Whey is a liquid residue generated during the production of cheese and yogurt. It has a pH between 3.9 and 5.6, and a high chemical oxygen demand (COD), from 60 to 80 g/L. Whey contains lactose, proteins, and minerals. Globally, approximately 50% of the whey generated is untreated and is released directly into the environment, which represents an environmental risk. To overcome whey management problems, conventional thermo-physical valorization treatments have been explored, which are complex, costly and energy-intensive. As an alternative, whey fermentation processes employing bacteria, fungi and yeast are economical and promising methods. Among them, yeast fermentation creates value-added products such as antimicrobials, biofuels, aromas, flavors, and antioxidants with no need for previous conditioning of the whey, such as hydrolysis of the lactose, prior to whey biorefining. The biorefining concept applied to whey is discussed using chemical and biological transformation pathways, showing their pluses and minuses, such as technical drawbacks. The main challenges and solutions for the production of fusel alcohols, specifically for 2-phenylethanol, are also discussed in this review.

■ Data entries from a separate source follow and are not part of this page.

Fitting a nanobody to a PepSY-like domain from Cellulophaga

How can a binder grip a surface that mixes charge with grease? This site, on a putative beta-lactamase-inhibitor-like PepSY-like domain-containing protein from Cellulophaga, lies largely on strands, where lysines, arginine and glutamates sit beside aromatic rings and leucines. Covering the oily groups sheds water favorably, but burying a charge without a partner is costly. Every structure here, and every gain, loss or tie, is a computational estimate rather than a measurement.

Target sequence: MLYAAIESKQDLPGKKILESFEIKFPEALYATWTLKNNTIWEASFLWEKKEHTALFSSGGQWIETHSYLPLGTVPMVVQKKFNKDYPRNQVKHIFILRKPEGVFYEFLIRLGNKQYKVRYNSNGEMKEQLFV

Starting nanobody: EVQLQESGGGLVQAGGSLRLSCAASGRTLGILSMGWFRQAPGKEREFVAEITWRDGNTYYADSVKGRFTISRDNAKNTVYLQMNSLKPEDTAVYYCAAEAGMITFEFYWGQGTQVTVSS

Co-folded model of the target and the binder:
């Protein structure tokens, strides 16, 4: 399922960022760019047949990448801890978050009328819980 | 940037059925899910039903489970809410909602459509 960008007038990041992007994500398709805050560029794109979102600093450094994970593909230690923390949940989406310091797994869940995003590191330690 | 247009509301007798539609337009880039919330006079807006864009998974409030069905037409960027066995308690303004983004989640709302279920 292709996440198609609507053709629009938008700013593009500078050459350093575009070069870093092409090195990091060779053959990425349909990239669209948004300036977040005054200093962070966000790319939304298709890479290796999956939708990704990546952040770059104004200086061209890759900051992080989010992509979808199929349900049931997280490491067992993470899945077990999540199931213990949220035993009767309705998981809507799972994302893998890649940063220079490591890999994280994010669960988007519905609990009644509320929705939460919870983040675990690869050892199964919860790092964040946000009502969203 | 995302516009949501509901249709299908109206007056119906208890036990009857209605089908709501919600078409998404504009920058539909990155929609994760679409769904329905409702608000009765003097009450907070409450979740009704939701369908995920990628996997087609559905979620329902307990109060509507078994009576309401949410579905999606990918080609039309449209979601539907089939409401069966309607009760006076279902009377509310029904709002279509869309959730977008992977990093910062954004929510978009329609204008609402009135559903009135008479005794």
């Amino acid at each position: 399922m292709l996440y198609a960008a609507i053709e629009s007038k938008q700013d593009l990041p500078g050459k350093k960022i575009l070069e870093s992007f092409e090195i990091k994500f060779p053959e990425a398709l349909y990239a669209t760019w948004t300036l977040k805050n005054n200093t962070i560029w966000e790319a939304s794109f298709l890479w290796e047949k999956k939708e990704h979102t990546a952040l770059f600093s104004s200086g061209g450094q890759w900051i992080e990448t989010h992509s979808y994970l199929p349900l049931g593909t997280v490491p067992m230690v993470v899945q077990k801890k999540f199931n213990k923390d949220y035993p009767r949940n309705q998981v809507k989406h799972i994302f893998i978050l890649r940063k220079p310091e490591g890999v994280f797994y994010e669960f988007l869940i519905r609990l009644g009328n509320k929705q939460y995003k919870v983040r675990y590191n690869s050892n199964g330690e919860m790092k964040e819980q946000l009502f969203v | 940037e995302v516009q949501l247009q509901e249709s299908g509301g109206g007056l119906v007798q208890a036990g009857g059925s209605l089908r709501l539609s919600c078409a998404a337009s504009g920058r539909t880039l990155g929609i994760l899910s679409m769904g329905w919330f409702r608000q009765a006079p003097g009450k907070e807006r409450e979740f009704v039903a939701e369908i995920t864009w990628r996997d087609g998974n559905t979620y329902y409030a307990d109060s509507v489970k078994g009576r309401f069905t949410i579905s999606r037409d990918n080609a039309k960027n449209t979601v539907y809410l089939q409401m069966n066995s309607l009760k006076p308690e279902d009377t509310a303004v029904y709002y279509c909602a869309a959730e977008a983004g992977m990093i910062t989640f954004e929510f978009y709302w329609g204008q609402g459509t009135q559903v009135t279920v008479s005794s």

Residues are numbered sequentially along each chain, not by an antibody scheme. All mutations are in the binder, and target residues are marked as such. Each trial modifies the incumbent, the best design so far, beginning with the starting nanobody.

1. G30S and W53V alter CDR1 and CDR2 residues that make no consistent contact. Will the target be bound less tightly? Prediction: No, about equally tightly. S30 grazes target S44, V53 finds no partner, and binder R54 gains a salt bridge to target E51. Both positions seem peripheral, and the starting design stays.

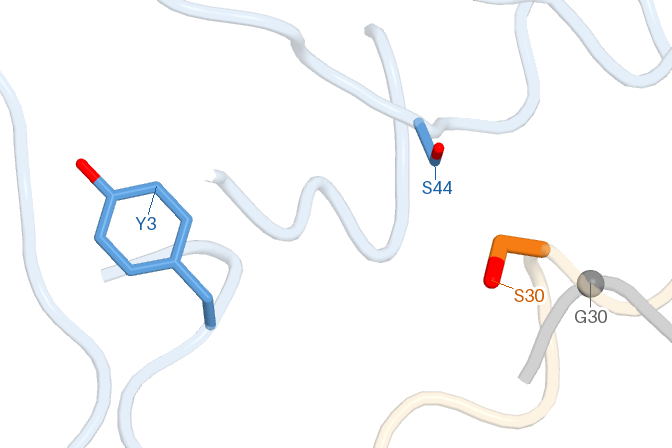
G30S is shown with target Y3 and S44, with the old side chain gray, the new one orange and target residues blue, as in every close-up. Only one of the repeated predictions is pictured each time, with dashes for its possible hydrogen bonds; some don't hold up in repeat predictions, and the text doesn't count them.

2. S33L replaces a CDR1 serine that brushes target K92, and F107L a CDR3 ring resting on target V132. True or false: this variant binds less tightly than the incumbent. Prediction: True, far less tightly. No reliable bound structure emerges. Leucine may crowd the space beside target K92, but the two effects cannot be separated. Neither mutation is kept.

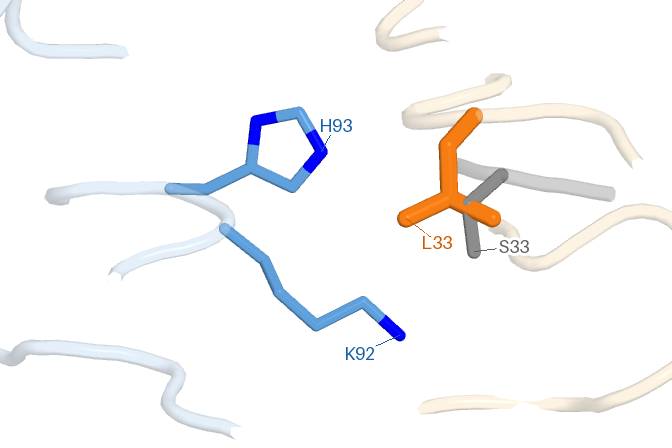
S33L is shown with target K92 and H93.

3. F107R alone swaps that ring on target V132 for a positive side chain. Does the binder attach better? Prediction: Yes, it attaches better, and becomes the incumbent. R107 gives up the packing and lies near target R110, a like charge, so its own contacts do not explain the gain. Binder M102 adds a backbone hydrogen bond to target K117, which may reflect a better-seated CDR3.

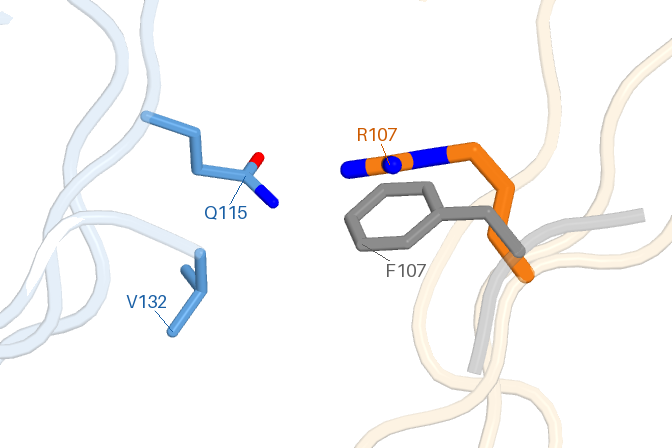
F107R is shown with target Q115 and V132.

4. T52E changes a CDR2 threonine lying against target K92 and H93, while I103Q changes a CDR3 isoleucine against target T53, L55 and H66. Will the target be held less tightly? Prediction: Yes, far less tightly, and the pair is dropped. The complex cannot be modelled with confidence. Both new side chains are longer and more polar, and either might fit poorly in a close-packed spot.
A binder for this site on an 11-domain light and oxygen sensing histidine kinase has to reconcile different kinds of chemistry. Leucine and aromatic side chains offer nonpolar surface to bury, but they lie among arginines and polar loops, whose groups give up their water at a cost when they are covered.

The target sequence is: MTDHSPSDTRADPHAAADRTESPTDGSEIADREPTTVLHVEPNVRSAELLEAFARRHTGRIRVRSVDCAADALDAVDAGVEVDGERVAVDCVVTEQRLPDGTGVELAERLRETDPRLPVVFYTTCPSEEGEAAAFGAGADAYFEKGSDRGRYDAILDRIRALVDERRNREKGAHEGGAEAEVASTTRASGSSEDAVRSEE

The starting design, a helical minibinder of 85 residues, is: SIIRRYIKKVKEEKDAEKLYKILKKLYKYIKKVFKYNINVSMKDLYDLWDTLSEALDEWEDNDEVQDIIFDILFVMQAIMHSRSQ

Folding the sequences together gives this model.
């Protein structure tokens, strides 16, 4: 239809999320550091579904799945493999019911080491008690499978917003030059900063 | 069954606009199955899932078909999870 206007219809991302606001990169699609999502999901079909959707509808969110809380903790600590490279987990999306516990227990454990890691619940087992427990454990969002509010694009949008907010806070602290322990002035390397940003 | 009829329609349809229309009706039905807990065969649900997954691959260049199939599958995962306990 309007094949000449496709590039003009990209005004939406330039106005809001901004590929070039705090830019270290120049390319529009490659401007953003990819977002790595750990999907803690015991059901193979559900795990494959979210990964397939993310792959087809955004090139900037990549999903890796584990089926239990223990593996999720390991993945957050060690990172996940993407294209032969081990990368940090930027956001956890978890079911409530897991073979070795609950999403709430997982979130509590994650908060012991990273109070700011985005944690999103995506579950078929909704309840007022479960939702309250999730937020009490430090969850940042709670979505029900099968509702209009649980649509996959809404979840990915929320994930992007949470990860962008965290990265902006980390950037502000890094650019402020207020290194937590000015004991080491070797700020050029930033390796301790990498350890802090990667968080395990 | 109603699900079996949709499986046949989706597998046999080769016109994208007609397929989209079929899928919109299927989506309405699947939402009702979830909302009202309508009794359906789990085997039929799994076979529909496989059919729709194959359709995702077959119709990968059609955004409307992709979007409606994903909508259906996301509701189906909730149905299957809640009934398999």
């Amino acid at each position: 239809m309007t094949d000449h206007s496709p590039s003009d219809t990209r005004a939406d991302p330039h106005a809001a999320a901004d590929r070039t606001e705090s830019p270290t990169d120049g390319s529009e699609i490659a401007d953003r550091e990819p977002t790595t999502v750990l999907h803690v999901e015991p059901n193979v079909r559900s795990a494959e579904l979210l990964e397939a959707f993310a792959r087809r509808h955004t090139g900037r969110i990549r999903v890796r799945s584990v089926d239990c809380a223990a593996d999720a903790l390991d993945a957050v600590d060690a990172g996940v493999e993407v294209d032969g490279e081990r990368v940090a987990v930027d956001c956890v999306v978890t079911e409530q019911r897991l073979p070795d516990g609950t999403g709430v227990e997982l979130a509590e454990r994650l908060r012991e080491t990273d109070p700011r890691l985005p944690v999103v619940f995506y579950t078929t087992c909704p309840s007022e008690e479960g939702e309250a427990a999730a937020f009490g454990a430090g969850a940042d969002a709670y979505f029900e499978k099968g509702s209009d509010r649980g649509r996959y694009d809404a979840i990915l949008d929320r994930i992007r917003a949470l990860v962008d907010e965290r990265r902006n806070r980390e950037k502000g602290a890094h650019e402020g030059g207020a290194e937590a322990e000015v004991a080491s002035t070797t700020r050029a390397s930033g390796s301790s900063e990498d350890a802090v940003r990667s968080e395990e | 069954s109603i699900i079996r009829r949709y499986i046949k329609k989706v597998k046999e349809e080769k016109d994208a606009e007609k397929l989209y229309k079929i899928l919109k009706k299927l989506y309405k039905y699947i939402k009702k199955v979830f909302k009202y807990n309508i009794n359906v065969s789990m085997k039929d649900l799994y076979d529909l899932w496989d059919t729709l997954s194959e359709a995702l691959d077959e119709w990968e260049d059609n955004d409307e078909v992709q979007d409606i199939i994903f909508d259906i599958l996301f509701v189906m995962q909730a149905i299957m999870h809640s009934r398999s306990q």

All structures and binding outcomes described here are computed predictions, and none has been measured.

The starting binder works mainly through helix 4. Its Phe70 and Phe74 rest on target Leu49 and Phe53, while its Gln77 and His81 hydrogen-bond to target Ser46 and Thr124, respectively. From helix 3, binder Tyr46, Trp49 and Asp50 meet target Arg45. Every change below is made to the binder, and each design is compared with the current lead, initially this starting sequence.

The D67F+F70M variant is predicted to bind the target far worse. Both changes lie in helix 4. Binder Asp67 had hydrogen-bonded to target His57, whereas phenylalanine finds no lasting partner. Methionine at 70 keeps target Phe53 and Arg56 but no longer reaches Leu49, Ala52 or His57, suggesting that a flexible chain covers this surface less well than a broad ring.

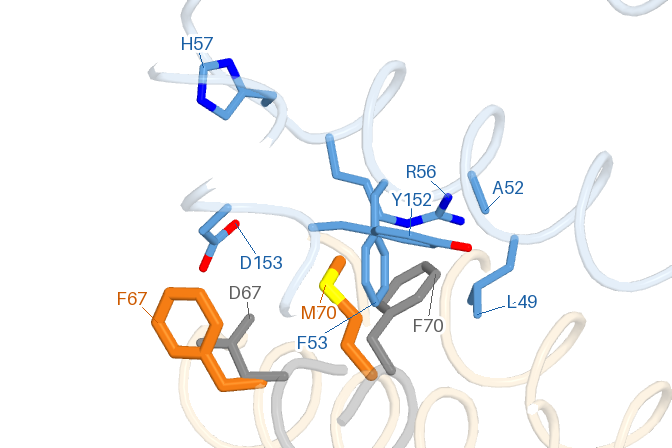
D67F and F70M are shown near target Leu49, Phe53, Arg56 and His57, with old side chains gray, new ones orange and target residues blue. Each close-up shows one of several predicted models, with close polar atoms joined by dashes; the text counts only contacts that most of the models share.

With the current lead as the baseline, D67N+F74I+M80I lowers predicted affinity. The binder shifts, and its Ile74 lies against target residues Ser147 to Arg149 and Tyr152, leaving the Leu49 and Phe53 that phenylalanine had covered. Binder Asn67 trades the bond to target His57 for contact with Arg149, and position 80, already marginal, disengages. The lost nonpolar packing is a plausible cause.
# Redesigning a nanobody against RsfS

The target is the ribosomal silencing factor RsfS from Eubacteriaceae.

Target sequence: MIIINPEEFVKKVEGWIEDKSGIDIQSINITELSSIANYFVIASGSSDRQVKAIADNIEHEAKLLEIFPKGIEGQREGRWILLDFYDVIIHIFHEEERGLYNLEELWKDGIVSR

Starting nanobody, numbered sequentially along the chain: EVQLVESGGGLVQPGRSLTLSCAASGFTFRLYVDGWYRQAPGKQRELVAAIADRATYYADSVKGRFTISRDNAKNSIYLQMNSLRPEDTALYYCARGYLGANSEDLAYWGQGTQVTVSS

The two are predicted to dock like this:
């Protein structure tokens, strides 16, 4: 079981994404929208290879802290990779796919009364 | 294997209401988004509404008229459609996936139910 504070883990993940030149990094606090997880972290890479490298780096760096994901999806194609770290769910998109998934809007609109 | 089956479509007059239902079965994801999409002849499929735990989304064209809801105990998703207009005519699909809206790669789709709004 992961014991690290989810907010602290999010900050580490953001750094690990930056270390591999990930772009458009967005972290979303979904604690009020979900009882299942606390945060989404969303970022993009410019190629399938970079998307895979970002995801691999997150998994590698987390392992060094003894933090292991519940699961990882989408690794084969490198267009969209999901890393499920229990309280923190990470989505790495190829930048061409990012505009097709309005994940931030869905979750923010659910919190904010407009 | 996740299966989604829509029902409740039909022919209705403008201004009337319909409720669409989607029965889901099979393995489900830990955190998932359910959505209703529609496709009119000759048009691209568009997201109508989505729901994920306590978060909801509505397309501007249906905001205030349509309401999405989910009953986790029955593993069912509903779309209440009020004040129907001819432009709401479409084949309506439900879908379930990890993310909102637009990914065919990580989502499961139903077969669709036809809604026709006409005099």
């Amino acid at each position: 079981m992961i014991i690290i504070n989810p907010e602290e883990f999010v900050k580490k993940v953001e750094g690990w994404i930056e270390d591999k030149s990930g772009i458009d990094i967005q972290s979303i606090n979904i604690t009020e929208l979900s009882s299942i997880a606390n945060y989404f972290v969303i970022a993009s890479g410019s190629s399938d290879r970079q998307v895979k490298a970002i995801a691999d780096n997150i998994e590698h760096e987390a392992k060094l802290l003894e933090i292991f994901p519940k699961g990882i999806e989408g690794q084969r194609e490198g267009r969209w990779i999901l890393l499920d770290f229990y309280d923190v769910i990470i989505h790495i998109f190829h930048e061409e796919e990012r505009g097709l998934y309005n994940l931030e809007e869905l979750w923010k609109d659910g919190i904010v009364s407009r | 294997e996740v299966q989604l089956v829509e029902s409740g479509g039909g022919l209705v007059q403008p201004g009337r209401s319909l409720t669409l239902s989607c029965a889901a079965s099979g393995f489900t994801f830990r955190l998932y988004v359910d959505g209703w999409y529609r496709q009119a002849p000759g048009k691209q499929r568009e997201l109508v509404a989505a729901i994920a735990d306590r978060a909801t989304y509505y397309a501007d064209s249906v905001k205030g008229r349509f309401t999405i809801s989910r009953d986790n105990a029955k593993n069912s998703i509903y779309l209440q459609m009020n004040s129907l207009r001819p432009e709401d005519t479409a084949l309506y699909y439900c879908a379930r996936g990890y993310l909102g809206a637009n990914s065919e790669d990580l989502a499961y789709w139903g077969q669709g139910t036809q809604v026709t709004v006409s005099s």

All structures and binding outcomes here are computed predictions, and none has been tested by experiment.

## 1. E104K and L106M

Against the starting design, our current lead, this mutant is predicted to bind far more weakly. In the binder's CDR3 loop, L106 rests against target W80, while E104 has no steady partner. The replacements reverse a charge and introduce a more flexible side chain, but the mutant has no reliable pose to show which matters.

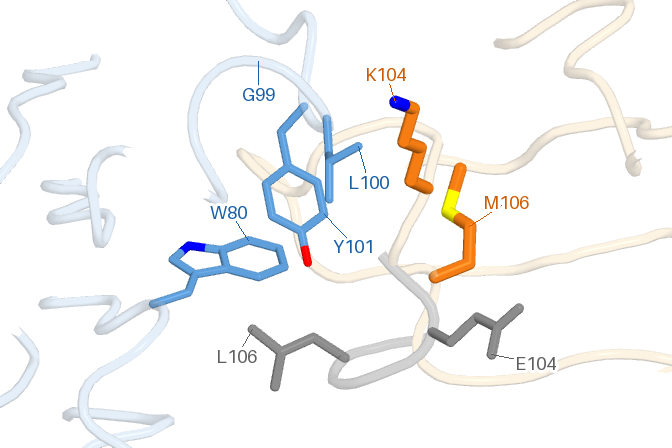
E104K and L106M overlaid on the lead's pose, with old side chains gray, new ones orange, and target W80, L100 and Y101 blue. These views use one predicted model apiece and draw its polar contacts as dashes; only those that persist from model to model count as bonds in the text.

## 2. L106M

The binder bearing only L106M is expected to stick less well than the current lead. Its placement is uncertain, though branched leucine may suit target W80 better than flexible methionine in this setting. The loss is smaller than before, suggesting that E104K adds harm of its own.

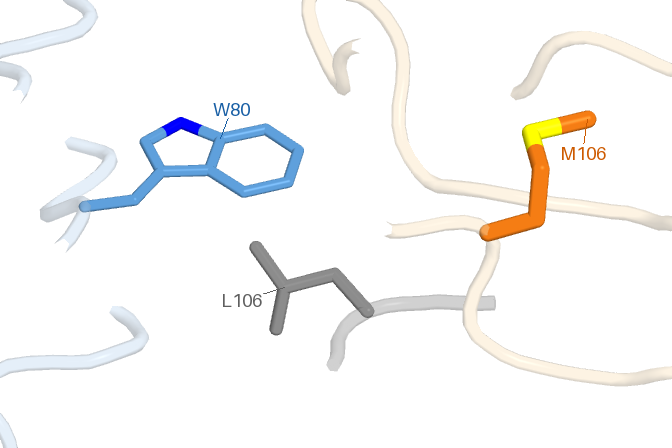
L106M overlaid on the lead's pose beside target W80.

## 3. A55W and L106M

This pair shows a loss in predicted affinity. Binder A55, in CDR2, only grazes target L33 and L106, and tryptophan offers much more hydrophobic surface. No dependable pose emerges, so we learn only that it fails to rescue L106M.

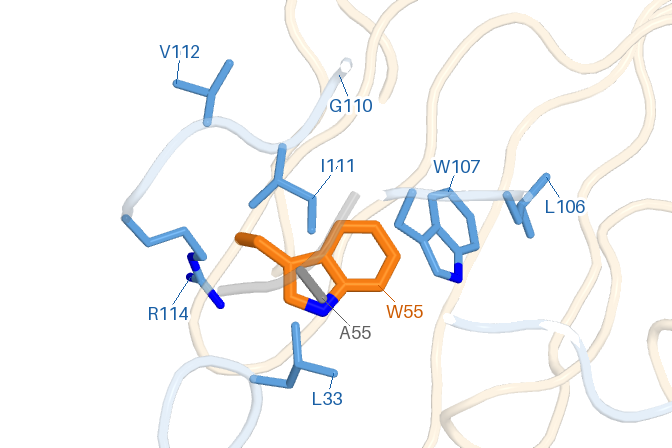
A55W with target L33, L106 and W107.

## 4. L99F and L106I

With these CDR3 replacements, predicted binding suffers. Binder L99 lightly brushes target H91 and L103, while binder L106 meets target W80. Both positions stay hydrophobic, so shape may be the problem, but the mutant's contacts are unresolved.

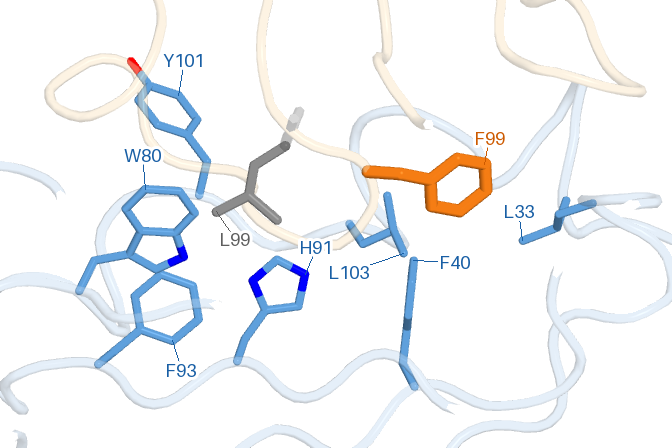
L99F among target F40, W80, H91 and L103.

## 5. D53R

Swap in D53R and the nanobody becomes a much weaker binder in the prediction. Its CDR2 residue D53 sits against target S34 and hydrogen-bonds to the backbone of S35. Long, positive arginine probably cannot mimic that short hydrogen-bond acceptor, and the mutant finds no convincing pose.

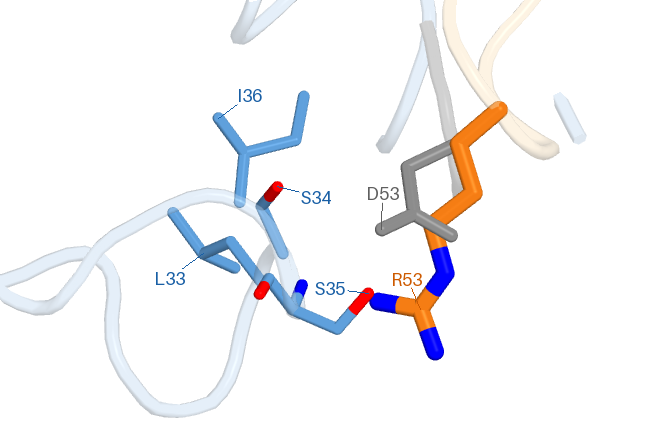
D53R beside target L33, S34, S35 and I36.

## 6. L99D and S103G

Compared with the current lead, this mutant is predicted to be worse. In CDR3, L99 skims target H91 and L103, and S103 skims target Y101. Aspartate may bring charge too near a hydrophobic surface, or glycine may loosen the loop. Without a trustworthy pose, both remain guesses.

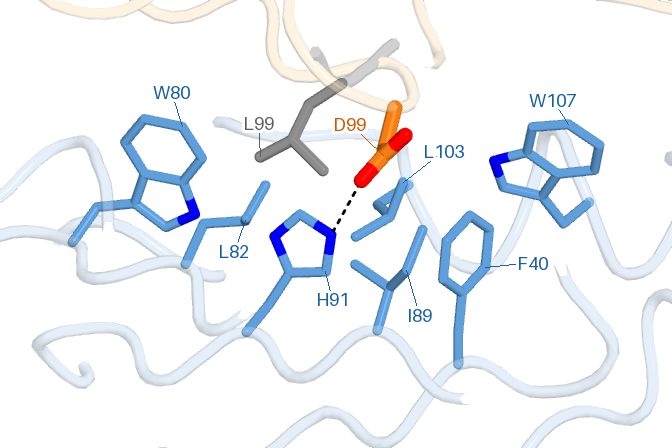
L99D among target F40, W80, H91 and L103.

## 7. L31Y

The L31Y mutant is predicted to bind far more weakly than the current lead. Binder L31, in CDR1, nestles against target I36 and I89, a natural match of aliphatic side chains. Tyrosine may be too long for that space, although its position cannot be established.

乳清是奶酪和酸奶生产过程中产生的液体残留物。它的pH在3.9至5.6之间，化学需氧量（COD）高，为60至80 g / L。乳清含有乳糖，蛋白质和矿物质。在全球范围内，大约50％产生的乳清未经处理并直接释放到环境中，这代表了环境风险。为了克服乳清管理问题，已经研究了常规的热物理价衡方法，其复杂，昂贵且耗能大。作为替代，利用细菌，真菌和酵母的乳清发酵方法是经济且有前途的方法。其中，酵母发酵可产生增值产品，例如抗微生物剂，生物燃料，香气，风味剂和抗氧化剂，而无需事先调理乳清，例如在乳清生物精制之前将乳糖水解。使用化学和生物转化途径讨论了应用于乳清的生物精炼概念，显示了它们的优缺点，例如技术缺陷。这篇综述还讨论了生产杂醇，特别是2-苯基乙醇的主要挑战和解决方案。